Le gouvernement dit la porte ouverte. Le syndicat répond qu’il n’acceptera pas d’entrer par une porte dont il n’a choisi ni l’heure ni les représentants. Entre les deux, étudiants et personnels attendent de savoir si la rentrée aura vraiment lieu.
Le ministre d’État Jacques Fame Ndongo a convoqué le 11 septembre une concertation sur le climat social dans les universités publiques. Le ministère affirme être disposé à examiner les préoccupations des enseignants, des personnels d’appui et des étudiants.
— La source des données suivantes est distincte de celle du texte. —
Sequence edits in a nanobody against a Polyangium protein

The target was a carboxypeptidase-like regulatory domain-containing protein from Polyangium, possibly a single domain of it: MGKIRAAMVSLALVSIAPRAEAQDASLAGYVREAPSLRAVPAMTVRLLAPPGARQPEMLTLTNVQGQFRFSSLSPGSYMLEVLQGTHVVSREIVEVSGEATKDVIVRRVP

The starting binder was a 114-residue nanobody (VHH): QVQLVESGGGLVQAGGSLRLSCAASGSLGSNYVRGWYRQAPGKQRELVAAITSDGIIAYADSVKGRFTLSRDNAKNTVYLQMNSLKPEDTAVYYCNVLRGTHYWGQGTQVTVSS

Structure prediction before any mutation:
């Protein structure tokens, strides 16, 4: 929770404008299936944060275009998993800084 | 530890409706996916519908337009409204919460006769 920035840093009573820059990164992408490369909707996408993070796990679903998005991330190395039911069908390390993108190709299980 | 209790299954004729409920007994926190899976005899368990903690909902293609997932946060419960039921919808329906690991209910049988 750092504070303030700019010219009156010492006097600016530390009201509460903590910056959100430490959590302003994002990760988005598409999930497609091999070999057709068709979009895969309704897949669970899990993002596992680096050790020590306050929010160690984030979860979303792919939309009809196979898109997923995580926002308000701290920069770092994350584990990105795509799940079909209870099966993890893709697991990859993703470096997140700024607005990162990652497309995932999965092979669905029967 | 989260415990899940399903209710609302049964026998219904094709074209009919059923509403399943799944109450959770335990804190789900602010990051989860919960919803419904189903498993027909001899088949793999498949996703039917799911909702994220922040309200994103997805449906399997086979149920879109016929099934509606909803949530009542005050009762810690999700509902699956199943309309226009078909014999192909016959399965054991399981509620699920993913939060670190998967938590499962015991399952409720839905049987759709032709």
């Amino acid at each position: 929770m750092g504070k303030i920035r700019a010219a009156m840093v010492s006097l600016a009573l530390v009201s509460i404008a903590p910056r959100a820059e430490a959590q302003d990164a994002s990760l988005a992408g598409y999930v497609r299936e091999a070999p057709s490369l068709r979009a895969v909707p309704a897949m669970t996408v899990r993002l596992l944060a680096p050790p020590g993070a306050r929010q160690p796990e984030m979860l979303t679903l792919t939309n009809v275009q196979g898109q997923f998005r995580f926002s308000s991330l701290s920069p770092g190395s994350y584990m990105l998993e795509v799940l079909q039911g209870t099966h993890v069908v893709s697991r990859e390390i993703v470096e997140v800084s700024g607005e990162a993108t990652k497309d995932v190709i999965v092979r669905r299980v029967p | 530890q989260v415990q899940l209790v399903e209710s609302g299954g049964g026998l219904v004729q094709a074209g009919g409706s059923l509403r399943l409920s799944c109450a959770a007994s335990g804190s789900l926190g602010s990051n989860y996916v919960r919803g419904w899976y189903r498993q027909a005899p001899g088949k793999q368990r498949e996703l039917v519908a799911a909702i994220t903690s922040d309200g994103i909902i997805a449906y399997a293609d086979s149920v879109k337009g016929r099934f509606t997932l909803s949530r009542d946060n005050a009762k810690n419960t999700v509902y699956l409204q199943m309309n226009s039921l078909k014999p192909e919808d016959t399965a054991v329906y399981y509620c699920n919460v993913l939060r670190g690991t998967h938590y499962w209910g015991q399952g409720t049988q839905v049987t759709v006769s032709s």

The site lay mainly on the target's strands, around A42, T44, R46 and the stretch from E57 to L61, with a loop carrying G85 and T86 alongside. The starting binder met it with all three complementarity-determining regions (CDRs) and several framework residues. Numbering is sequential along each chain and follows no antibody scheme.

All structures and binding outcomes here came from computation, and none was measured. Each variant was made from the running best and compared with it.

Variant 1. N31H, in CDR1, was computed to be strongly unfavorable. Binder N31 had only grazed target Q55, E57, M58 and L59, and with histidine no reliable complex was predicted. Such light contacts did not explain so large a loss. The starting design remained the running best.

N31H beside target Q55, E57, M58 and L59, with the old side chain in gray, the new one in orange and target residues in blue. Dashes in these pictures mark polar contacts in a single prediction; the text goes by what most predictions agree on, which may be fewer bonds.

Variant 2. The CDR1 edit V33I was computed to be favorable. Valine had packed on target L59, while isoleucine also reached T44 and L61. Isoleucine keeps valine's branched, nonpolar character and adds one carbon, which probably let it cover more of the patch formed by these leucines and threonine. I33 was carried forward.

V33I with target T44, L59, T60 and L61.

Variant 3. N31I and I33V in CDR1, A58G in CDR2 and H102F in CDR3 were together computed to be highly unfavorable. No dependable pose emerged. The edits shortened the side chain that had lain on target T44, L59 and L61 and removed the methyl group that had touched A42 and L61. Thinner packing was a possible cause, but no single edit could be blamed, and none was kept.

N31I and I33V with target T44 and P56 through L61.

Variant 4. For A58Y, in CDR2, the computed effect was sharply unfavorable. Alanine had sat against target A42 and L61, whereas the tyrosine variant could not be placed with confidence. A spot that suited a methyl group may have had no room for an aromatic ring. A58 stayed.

Le Syndicat national des enseignants du supérieur, engagé dans une grève illimitée, n’a pas participé. Il conteste le court délai de convocation et le choix, par l’administration, des délégués invités. Le SYNES demande une audience entre le 15 et le 18 septembre avec une représentation qu’il désigne lui-même.
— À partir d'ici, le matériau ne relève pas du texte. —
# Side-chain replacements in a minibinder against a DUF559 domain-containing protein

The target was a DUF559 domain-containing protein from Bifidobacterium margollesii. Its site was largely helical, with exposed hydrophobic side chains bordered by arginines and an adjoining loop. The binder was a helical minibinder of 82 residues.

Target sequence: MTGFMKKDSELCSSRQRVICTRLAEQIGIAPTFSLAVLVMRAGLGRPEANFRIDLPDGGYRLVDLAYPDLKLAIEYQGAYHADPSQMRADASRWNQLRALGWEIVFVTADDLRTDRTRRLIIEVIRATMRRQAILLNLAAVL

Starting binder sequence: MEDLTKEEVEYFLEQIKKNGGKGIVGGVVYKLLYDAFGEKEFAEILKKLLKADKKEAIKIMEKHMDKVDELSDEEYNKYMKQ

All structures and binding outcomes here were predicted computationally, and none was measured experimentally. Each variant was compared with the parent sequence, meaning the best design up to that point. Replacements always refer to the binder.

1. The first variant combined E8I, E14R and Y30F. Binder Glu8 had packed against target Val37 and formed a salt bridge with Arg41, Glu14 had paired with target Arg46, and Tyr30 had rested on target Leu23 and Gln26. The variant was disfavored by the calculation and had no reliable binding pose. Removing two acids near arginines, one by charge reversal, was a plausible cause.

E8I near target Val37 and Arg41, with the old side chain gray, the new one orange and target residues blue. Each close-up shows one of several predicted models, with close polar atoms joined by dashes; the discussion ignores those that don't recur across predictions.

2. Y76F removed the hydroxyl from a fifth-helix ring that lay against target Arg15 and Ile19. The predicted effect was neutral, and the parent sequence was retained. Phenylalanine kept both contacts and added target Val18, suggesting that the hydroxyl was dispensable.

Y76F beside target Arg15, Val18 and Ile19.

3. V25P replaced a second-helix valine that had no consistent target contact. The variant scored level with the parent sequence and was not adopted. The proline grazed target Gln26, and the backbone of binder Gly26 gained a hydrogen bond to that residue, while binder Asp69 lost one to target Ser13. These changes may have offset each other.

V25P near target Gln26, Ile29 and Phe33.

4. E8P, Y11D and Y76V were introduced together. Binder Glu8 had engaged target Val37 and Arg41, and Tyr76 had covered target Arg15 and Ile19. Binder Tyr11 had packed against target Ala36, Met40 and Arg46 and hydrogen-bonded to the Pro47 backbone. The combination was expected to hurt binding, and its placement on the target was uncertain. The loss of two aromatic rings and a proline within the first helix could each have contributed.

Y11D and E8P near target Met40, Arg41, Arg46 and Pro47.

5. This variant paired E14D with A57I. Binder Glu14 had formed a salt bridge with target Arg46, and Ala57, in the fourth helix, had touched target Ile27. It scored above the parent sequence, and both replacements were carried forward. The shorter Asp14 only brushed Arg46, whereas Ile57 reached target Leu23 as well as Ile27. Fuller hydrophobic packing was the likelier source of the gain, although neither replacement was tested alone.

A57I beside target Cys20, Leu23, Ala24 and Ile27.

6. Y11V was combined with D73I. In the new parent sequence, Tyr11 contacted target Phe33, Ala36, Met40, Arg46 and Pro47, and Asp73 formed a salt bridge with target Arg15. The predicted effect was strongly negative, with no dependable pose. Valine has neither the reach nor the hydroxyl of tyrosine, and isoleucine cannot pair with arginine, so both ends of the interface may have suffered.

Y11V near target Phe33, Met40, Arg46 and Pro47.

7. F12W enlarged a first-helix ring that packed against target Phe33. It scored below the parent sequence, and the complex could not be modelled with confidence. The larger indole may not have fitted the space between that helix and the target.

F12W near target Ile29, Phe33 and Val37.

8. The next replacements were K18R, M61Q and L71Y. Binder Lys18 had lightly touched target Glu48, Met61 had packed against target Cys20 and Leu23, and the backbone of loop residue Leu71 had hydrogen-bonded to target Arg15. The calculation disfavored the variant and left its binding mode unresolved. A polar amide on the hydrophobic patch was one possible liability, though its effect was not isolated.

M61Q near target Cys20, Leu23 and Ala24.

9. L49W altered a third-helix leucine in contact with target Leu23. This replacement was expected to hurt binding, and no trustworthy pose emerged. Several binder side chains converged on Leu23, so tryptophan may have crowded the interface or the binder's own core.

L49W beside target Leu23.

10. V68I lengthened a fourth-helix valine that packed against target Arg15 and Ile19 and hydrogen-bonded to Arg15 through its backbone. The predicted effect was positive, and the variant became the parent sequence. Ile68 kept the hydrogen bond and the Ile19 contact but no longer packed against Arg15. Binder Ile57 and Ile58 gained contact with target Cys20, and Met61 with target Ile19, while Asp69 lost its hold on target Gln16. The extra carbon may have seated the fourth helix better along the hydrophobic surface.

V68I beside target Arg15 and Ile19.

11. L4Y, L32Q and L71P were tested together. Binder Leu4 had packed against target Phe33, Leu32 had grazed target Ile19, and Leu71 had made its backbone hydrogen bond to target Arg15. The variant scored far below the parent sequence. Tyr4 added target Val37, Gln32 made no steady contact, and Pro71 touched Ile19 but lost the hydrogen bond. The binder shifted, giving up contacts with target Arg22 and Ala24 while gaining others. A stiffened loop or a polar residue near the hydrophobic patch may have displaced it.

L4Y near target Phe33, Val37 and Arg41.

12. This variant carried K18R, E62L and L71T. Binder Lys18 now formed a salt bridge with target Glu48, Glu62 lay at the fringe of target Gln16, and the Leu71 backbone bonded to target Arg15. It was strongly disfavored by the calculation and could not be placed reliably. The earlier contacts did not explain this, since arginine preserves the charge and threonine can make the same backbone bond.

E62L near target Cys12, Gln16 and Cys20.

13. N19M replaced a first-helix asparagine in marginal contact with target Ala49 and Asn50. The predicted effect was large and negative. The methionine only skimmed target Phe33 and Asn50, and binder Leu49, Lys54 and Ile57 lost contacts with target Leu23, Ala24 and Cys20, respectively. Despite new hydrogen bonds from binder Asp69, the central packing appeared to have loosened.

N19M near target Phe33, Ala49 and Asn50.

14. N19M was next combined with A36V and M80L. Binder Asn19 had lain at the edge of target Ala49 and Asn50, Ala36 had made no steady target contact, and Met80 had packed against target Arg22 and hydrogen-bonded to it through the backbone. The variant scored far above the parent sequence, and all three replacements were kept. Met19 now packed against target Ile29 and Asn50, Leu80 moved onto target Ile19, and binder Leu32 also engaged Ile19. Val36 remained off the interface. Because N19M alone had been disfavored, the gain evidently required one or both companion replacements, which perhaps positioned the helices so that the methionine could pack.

Il s’agit d’une évolution substantielle du conflit signalé avant la rentrée : une rencontre a bien été ouverte, mais sans l’organisation qui porte le mot d’ordre. Les revendications accumulées touchent notamment les conditions de travail, les droits statutaires et le traitement de dossiers longtemps transmis à l’administration.
La prochaine étape ne se résume donc pas à annoncer le dialogue. Elle consiste à convenir du format, des participants, d’un ordre du jour et d’un procès-verbal engageant. Sans ce minimum, chaque camp pourra dire qu’il a tendu la main tandis que l’année académique restera suspendue au rapport de force.